发布时间:2013-07-10 14:27:08 Tags:,,,,

在关于“如何决定是否在你的游戏中投放广告?”的探讨中,我们比较了广告和微交易对游戏赢利的作用。与那个问题类似,我们自然而然地想到了另一个问题——儿童应用应该靠广告赢利吗?

Stuart Dredge(《卫报》记者)

最近我采访了许多可靠的业内人士,他们都预测在儿童游戏中的IAP被严格取缔后,广告将成为儿童游戏唯一可行的收益渠道——但难题就是,如何确保广告不超过年龄限制、不违反儿童在线隐私保护法案等。

成人游戏依靠IAP,而儿童游戏就要依靠广告?真是有意思的趋势,我们拭目以待吧。

Jas Purewal(Osborne Clarke的律师)

无论是IAP还是广告,都面临法律风险。美国和欧洲对在线市场的态度都很强硬,严格地限制应用收集儿童,特别是13岁以下的儿童的数据。相关的法律法规已经存在,甚至在某些案例中已经有游戏公司被高额罚款。
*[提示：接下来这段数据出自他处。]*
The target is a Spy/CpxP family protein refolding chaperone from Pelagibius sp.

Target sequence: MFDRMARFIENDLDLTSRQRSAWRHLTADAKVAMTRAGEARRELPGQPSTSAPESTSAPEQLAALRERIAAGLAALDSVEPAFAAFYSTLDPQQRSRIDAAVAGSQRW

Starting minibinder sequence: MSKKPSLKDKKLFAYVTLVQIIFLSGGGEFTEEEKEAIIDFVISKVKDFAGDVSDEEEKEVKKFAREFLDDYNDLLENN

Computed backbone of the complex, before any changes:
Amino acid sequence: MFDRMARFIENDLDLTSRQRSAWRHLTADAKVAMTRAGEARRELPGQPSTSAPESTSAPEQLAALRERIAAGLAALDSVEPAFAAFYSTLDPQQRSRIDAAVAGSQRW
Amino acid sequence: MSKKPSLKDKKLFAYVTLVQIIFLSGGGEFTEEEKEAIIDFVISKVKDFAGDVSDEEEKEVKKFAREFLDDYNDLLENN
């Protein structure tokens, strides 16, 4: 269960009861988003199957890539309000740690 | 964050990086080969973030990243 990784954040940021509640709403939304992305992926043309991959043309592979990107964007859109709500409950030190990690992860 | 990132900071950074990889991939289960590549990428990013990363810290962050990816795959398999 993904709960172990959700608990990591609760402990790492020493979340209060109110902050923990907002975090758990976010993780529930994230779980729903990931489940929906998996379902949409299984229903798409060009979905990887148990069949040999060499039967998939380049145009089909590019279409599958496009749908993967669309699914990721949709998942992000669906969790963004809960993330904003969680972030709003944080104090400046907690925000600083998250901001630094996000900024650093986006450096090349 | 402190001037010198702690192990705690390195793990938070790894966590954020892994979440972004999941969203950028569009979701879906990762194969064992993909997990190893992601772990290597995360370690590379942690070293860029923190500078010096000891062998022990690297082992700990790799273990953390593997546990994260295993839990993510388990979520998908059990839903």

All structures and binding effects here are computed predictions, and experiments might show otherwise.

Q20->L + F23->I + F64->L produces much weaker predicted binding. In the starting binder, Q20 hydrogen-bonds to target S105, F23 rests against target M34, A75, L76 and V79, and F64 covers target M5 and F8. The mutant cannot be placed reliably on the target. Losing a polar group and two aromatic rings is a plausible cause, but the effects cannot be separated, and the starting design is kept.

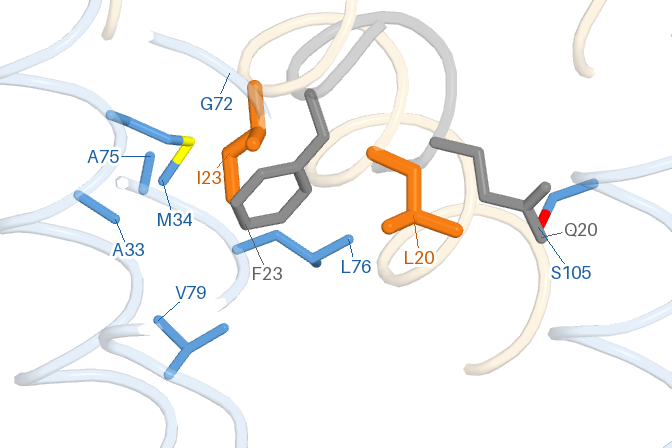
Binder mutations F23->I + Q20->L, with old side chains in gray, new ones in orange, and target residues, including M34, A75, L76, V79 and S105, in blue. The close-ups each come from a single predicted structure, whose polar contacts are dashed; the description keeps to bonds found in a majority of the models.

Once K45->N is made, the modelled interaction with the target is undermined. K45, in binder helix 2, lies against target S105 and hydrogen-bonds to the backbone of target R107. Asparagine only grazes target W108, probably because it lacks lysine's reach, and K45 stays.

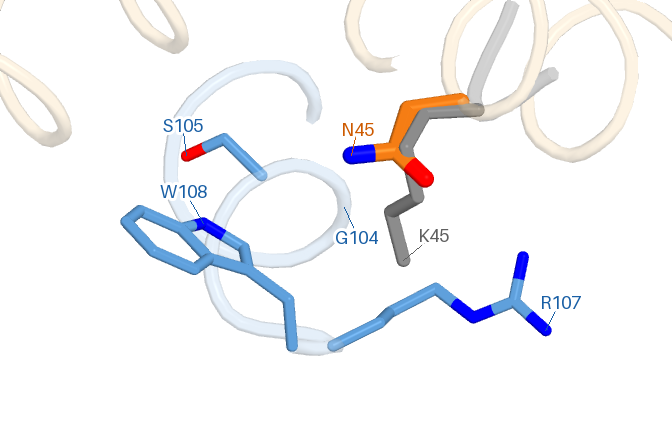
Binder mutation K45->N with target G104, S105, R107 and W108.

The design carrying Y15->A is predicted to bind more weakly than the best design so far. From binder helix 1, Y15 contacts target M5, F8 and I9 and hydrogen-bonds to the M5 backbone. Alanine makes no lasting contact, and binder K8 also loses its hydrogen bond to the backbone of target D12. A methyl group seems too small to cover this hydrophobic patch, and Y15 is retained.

监管部门已经把IAP提上议事日程,英国在这方面走在前列。我们还不能确定结果如何,但无论如何,有关部门至少会要求“引导”和限制未成年市场的IAP。

在儿童游戏中使用广告和IAP的现象不会消失(当然不会),但会越来越困难(游戏邦注:就像几乎所有其他儿童产品的一直以来的赢利困难一样)。因此,在探讨是否/何时取缔游戏中的广告时,法律法规是一个重要的考虑因素。

Andy Payne(Appynation首席执行官)

英国公平贸易局现在已经在调研此事了。因为我参与了协商,所以我现在不能发表看法,但我可以说,为了防止商家向未成年人蓄意推销,这个问题必须在应用生产者、平台和监管部门之间达成共识。

对于结果如何,我有许多设想,但仅仅是设想。但儿童应用的广告问题现在已经引起英国政府的高度重视,甚至欧盟委员会也有所关注了。

Stuart Dredge(《卫报》记者)

这确实是儿童应用开发者面临的一大问题。(很多)父母不购买付费应用。他们越来越害怕IAP(甚至是并不过分的IAP),他们也质疑广告。开发者的处境是进退两难。

最近,芬达和麦当劳都各自推出儿童应用/游戏,显然有些大品牌也被推到风尖浪口了……

Richard Firminger(Flurry欧洲总经理)

“大品牌合作”面临的挑战与所有本地广告和赞助一样,是不可避免的。

在这方面,我有密切联系。他们抱怨交货期太长、复杂的协议严重影响内部资源和更新周期、交易规模比较低(几百几千,还不到百万)。这类商业发展困难——–一般来说广告商只愿意做一次,如《马达加斯加3》和《会说话的汤姆猫》,Samsung和Rovio的做法也证明了这一点。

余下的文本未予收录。